Defendant does not contend that there was insufficient evidence that he left the scene before giving the necessary information and admits that he did so. Merely stopping at the scene without giving the information required by § 577.060.1 is not sufficient compliance with the statute. See State v. Hopkins, 841 S.W.2d 803, 805-806 (Mo.App.1992).

It was several hours after the incident before defendant admitted he had lied about his vehicle striking Tom Hull. Defendant appears to have had a plan of deceit to avoid involvement in the incident. Based on defendant’s conduct, until he admitted involvement, the jury could have found that his going to the victim’s house was not for a laudatory purpose, but as part of a scheme to avoid anyone knowing that his vehicle had struck the child.

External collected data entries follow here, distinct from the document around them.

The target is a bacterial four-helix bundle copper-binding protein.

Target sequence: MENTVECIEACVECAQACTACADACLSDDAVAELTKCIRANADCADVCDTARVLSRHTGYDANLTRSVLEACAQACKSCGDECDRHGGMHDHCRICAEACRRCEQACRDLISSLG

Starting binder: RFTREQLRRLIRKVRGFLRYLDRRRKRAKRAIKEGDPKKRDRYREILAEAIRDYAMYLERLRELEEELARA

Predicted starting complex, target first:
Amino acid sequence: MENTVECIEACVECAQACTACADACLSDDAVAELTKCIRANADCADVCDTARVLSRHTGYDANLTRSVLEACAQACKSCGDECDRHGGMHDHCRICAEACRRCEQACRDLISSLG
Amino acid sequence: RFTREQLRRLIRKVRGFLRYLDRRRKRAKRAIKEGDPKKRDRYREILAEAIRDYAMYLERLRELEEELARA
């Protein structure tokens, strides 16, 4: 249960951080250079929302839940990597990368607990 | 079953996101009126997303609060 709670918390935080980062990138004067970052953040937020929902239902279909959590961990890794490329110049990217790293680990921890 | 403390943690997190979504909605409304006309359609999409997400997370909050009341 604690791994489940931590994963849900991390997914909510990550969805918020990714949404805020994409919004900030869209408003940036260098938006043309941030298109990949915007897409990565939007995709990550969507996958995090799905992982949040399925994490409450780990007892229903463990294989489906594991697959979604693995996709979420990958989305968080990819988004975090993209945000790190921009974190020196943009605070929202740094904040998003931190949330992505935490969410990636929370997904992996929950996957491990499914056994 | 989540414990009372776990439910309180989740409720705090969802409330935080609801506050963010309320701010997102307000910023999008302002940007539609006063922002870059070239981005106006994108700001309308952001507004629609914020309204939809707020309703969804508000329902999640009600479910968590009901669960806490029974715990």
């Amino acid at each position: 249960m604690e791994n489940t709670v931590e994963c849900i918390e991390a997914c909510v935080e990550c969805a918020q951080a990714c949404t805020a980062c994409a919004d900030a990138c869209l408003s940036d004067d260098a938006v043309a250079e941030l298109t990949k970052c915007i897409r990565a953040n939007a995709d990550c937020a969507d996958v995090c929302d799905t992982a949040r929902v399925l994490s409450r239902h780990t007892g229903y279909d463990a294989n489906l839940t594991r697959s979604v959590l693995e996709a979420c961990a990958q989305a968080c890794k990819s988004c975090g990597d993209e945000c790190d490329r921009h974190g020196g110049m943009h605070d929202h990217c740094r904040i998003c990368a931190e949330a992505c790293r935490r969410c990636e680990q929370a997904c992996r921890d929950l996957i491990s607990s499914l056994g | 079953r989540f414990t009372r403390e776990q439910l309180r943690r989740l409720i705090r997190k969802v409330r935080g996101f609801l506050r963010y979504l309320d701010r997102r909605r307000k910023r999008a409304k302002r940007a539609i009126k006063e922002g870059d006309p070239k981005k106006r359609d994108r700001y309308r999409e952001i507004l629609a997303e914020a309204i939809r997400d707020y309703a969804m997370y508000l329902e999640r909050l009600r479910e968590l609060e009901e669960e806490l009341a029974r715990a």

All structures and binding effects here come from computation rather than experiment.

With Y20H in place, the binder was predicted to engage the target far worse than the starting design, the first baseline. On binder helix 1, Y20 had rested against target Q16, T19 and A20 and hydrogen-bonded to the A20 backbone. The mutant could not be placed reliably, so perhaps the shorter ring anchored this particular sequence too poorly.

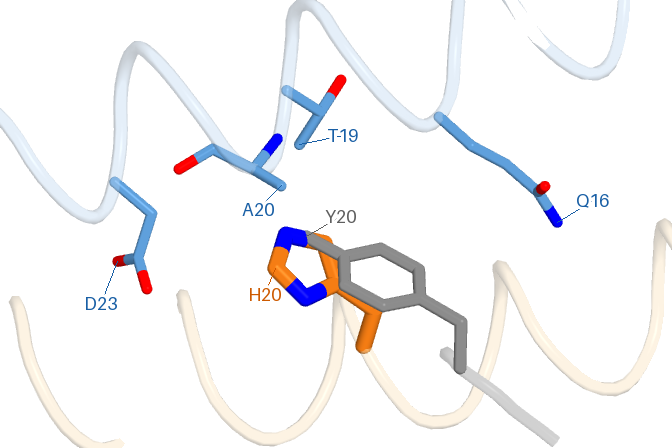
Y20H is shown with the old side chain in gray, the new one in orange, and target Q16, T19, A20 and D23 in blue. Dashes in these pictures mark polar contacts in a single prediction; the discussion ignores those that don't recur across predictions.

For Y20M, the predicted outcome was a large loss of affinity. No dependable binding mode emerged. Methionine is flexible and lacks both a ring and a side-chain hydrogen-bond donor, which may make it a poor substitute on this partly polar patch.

It is apparent here that the victim could not have received the information. Under those circumstances defendant was obligated to remain at the scene. The offense of leaving the scene of a motor vehicle accident is complete when the defendant, knowing a person has been injured, drives on without giving the required information. Hodge, 771 S.W.2d at 380. There was no emergency or compelling reason for defendant to have left.

The judgment is affirmed.

CROW and GARRISON, JJ., concur. 
      
      . 577.060. Leaving the scene of a motor vehicle accident.—1. A person commits the crime of leaving the scene of a motor vehicle accident when being the operator or driver of a vehicle on the highway or on any publicly or privately owned parking lot or parking facility generally open for use by the public and knowing that an injury has been caused to a person or damage has been caused to property, due to his culpability or to accident, he leaves the place of the injury, damage or accident without stopping and giving his name, residence, including city and street number, motor vehicle number and driver’s license number, if any, to the injured party or to a police officer, or if no police officer is in the vicinity, then to the nearest police station or judicial officer.
     
      
      . Defendant does not raise any claim that he went to the victim’s house because of "justification" or "necessity”. Those defenses “are functionally synonymous". State v. Diener, 706 S.W.2d 582 (Mo.App.1986). On such a defense see § 563.026, RSMo 1986; State v. Wyatt, 800 S.W.2d 480, 481 (Mo.App.1990); State v. Farris, 778 S.W.2d 11, 12-13 (Mo.App.1989); State v. Owen, 748 S.W.2d 893, 895 (Mo.App.1988); State v. Noerper, 674 S.W.2d 100, 104-105 (Mo.App.1984).